▶ [YOUR GOAL]: Once you reach the line containing "VL L33V with" in the data below, restate each line word for word up to and including the one containing "Q: True or false: VH Y109N".

# # #

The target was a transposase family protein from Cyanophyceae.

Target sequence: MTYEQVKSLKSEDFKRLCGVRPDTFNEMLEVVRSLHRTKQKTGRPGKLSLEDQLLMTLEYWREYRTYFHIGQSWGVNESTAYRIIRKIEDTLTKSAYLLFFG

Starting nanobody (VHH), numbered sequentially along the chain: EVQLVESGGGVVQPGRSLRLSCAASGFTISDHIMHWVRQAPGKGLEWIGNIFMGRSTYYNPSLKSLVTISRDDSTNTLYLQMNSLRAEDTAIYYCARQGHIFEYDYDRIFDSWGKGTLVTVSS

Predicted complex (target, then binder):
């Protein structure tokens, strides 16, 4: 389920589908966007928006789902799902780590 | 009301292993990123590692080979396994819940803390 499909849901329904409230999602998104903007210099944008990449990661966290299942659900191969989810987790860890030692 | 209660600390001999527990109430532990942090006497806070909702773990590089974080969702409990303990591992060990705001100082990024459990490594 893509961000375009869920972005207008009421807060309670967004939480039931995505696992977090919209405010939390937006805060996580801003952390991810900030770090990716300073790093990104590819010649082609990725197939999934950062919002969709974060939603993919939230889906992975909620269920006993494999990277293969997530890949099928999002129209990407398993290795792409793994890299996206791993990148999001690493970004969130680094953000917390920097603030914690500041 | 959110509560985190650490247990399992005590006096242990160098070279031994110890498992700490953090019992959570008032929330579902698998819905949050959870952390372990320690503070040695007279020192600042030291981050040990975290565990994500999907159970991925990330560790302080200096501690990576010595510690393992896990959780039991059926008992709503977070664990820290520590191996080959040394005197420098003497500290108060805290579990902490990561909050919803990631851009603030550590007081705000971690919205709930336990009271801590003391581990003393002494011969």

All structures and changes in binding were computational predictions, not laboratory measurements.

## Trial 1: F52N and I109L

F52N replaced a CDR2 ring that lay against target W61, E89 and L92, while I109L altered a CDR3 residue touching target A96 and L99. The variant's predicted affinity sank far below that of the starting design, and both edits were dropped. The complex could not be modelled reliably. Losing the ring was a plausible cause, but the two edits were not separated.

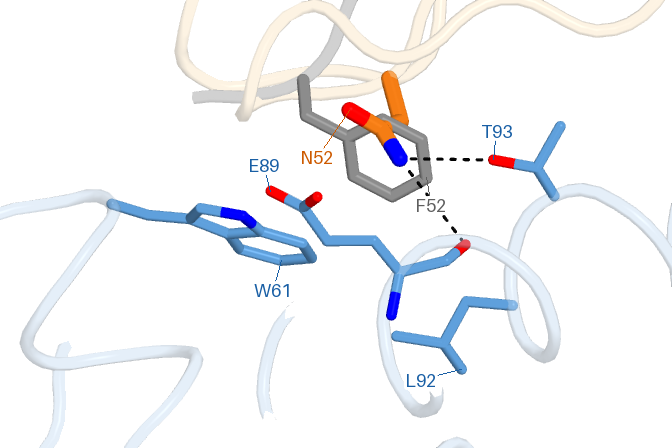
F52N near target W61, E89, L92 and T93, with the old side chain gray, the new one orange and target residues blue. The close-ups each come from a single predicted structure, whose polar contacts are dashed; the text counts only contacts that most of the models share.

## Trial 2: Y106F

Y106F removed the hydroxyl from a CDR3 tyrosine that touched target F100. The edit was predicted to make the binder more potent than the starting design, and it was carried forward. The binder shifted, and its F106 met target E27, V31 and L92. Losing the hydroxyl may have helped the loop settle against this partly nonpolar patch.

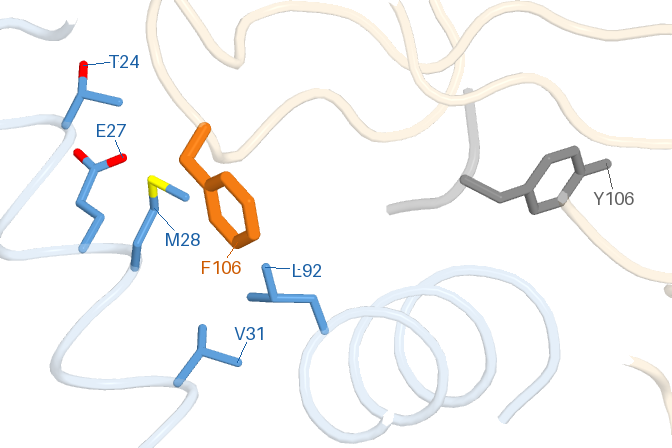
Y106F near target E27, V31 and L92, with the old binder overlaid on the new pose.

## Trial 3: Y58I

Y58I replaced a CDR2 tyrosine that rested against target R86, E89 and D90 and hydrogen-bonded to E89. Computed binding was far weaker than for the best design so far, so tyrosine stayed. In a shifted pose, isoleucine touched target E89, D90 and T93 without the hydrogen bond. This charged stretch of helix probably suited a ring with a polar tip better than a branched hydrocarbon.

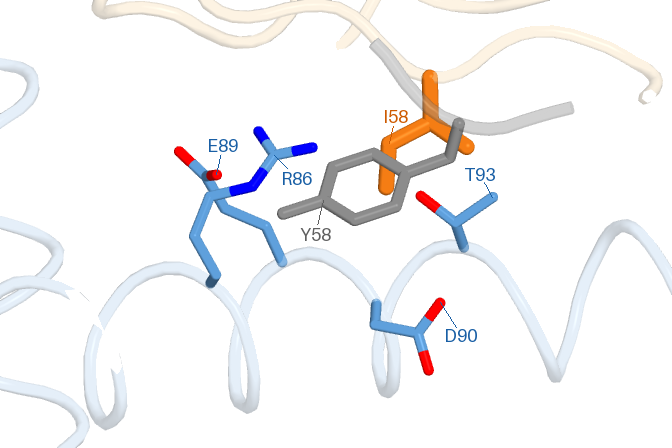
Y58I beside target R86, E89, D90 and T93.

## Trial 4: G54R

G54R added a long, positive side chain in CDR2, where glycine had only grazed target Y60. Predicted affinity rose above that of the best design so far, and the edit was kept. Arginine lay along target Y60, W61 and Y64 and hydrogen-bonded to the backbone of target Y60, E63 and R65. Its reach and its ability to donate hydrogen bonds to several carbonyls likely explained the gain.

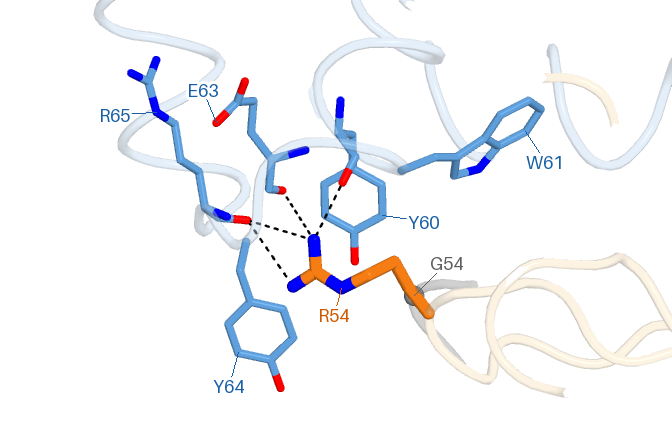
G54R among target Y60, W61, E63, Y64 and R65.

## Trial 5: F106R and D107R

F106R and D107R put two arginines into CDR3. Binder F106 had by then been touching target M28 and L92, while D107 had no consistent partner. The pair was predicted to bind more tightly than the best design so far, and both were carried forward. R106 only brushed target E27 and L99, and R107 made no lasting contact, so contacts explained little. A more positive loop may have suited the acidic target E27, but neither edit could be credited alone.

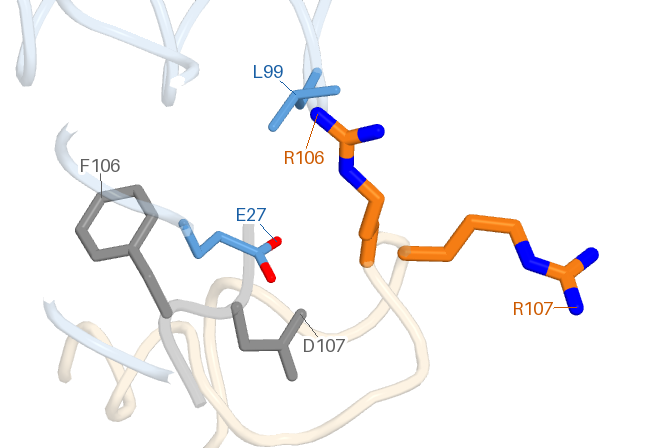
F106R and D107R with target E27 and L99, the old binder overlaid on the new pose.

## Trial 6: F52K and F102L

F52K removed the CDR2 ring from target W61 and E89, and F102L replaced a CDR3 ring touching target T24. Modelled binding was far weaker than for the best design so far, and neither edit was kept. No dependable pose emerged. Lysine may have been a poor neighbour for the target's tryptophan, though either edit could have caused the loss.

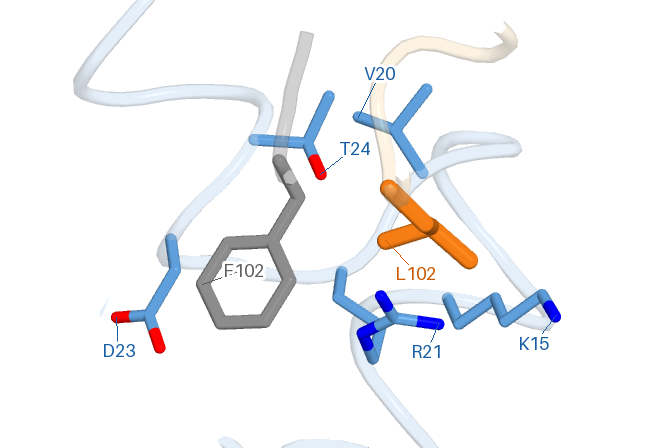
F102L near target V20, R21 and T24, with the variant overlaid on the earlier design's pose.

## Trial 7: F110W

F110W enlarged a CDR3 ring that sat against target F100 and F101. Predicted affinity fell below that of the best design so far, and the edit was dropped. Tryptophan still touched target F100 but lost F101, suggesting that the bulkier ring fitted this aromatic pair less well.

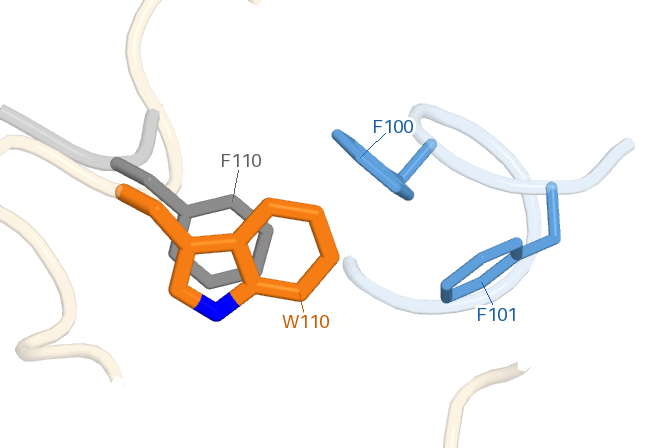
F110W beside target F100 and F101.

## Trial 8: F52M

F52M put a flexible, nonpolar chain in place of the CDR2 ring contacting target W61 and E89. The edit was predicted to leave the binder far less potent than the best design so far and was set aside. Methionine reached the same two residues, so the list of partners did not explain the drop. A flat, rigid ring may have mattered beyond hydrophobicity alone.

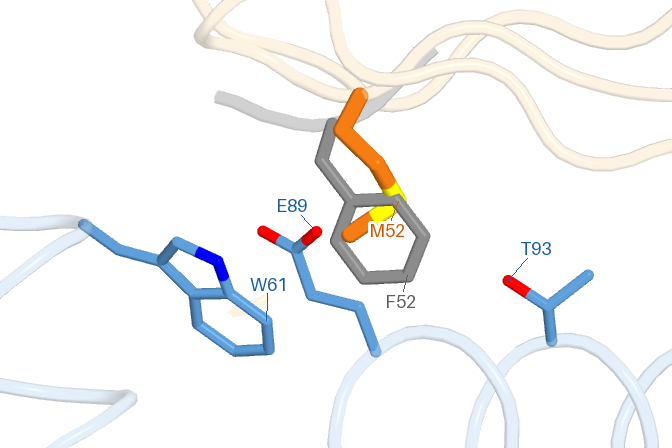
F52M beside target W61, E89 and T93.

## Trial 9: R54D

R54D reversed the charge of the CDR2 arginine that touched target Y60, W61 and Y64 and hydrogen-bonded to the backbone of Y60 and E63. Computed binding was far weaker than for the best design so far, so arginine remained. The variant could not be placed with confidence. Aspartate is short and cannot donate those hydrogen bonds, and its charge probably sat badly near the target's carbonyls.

# # #

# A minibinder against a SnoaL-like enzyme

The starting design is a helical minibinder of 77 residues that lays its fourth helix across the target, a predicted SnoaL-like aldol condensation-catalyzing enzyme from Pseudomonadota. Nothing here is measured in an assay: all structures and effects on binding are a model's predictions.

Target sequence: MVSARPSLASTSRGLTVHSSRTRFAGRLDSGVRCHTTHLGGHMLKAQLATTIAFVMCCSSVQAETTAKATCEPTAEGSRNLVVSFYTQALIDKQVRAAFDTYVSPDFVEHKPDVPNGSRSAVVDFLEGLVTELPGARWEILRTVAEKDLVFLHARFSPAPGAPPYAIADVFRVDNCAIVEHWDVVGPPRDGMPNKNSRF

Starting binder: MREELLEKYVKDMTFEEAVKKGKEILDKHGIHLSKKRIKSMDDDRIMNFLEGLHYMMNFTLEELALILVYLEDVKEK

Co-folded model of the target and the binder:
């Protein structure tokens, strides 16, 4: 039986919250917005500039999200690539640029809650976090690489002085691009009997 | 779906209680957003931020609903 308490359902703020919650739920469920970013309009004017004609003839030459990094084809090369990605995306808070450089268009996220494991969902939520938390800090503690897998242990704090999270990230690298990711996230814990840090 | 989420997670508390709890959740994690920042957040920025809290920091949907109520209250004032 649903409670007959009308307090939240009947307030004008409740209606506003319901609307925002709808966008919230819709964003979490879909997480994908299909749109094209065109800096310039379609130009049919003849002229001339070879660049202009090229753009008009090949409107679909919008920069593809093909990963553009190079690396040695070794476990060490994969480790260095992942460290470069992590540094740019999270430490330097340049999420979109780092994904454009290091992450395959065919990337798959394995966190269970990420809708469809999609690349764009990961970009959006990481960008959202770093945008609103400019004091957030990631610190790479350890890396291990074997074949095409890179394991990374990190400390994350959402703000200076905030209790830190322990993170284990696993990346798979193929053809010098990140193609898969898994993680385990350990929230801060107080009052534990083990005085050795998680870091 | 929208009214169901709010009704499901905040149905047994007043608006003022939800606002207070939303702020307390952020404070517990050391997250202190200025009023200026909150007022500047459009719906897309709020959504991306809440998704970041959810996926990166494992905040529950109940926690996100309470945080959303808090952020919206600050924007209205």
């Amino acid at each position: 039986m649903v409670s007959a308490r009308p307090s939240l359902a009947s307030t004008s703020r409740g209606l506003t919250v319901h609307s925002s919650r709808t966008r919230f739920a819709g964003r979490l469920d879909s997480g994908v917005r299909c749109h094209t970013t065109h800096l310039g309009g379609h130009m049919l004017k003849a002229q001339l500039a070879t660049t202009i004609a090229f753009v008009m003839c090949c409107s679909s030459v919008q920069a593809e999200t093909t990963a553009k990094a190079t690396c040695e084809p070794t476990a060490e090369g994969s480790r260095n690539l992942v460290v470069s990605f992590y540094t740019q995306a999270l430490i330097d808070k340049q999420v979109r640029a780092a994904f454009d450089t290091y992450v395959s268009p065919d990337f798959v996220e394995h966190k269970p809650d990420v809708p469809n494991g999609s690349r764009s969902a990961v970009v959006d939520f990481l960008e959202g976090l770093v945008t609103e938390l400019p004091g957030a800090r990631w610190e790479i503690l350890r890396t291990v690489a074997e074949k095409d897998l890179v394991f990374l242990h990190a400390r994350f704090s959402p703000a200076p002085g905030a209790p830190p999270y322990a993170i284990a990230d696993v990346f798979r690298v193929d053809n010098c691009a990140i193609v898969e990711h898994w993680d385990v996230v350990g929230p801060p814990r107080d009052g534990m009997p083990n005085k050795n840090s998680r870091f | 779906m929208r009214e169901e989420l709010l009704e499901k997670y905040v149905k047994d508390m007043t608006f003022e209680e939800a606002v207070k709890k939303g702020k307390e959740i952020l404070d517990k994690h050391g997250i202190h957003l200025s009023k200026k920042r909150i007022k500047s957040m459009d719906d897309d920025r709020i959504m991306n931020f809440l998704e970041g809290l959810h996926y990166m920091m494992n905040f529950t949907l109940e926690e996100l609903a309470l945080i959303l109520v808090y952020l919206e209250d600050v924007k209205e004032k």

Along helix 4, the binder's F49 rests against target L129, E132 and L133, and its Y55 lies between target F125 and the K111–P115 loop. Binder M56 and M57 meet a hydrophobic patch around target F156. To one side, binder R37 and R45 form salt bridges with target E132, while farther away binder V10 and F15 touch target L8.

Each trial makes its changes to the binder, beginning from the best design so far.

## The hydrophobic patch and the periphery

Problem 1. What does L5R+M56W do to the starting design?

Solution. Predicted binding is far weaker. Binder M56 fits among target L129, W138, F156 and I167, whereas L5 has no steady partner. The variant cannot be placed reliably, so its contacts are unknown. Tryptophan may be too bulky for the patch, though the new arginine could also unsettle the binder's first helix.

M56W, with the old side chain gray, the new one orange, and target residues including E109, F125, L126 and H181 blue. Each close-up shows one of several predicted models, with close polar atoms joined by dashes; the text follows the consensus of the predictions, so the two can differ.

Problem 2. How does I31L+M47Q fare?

# # #

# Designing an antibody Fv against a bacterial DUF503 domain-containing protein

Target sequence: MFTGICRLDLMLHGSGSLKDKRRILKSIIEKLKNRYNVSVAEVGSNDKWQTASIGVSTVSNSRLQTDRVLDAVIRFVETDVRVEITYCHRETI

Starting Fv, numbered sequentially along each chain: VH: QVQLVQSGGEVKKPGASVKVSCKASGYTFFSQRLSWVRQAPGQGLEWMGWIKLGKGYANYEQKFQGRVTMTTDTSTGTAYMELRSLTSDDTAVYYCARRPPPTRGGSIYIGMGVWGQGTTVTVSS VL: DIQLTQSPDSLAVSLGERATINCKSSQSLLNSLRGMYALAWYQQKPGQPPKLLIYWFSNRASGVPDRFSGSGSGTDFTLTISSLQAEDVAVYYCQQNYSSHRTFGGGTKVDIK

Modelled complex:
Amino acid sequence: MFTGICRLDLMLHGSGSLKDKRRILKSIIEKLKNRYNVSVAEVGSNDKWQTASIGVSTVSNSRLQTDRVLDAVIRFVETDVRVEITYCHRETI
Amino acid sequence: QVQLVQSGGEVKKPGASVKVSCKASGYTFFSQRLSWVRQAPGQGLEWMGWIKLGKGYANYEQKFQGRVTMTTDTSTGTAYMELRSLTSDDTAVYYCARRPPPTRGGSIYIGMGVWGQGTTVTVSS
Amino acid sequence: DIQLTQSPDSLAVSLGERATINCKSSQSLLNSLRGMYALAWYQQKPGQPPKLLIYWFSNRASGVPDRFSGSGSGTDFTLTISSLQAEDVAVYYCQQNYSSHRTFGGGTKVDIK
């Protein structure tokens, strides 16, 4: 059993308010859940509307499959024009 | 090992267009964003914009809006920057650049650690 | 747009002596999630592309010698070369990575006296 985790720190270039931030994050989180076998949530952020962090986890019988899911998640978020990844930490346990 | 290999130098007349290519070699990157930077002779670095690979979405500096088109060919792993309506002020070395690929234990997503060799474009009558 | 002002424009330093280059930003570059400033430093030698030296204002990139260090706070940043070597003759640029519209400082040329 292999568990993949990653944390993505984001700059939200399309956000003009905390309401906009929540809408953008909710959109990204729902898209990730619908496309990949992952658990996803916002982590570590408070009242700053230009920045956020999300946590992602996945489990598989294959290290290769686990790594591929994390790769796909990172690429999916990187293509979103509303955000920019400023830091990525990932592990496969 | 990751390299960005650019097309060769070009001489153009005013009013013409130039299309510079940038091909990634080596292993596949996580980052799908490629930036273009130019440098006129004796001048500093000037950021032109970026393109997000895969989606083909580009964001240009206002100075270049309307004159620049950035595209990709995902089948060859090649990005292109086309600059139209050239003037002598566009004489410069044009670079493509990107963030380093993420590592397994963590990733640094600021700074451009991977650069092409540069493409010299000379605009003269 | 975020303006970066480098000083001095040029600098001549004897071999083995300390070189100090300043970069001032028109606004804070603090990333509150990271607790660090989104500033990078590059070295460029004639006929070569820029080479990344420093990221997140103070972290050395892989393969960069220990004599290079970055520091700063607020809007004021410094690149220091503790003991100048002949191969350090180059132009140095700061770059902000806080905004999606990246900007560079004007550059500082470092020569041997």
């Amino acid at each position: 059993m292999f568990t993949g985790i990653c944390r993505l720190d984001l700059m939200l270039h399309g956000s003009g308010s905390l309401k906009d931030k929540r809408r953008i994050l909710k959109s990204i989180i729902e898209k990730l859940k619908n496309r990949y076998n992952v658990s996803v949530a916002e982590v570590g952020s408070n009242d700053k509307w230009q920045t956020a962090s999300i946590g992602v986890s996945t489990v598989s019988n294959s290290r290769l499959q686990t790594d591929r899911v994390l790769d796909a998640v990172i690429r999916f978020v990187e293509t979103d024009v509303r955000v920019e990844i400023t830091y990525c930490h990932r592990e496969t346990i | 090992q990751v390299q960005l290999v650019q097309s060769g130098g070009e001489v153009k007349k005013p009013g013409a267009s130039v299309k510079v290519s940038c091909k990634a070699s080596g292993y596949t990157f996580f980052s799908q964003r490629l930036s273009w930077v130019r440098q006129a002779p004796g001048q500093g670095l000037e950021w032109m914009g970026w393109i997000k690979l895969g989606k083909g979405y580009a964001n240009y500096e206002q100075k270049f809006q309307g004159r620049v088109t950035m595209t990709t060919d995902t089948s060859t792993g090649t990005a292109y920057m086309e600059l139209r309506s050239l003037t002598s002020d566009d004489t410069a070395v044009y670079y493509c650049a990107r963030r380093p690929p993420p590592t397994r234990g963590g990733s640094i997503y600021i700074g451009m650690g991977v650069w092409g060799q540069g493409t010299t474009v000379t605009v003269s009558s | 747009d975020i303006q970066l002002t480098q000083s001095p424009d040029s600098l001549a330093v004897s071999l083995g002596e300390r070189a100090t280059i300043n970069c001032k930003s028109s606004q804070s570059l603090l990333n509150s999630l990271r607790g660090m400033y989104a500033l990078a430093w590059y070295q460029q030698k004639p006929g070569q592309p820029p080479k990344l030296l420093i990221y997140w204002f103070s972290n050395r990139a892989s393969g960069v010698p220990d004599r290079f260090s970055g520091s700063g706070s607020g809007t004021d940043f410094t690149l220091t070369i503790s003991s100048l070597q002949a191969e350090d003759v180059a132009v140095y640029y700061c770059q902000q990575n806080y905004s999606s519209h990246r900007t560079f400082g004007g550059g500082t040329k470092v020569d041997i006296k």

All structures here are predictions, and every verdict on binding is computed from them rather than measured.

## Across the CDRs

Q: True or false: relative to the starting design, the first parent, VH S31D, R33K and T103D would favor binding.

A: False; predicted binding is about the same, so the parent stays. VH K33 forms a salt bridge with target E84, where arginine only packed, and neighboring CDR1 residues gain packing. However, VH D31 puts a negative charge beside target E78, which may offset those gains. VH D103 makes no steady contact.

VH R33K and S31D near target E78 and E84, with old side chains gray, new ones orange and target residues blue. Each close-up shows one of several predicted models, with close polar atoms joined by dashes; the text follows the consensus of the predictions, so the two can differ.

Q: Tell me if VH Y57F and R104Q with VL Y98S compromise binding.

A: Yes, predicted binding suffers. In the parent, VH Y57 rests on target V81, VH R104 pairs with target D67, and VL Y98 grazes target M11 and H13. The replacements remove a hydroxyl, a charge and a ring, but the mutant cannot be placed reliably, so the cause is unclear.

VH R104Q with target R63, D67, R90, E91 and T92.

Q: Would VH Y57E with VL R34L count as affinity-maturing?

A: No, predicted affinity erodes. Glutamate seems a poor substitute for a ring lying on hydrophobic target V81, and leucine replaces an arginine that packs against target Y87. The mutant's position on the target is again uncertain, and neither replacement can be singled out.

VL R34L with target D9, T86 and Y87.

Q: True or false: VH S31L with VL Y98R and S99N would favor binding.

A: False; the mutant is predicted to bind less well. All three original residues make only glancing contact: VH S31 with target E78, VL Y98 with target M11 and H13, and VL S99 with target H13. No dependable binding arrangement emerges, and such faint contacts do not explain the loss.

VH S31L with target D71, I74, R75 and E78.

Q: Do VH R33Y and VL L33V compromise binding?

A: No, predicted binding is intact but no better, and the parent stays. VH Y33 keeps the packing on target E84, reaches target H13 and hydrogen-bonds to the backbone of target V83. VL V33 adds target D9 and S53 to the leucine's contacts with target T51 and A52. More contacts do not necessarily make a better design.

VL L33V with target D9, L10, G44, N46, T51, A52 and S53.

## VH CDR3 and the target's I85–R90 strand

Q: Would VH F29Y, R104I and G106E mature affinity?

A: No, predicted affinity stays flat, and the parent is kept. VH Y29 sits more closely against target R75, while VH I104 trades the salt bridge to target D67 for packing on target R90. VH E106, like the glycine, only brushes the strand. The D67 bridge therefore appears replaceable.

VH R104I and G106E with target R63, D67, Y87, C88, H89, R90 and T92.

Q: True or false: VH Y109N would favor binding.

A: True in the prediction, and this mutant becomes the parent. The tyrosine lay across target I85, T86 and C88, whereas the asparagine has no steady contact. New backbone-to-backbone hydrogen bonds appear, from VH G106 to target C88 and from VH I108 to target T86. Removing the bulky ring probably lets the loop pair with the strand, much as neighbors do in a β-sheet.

# # #

▶ [ANSWER SECTION]:
VL L33V with target D9, L10, G44, N46, T51, A52 and S53.

## VH CDR3 and the target's I85–R90 strand

Q: Would VH F29Y, R104I and G106E mature affinity?

A: No, predicted affinity stays flat, and the parent is kept. VH Y29 sits more closely against target R75, while VH I104 trades the salt bridge to target D67 for packing on target R90. VH E106, like the glycine, only brushes the strand. The D67 bridge therefore appears replaceable.

VH R104I and G106E with target R63, D67, Y87, C88, H89, R90 and T92.

Q: True or false: VH Y109N would favor binding.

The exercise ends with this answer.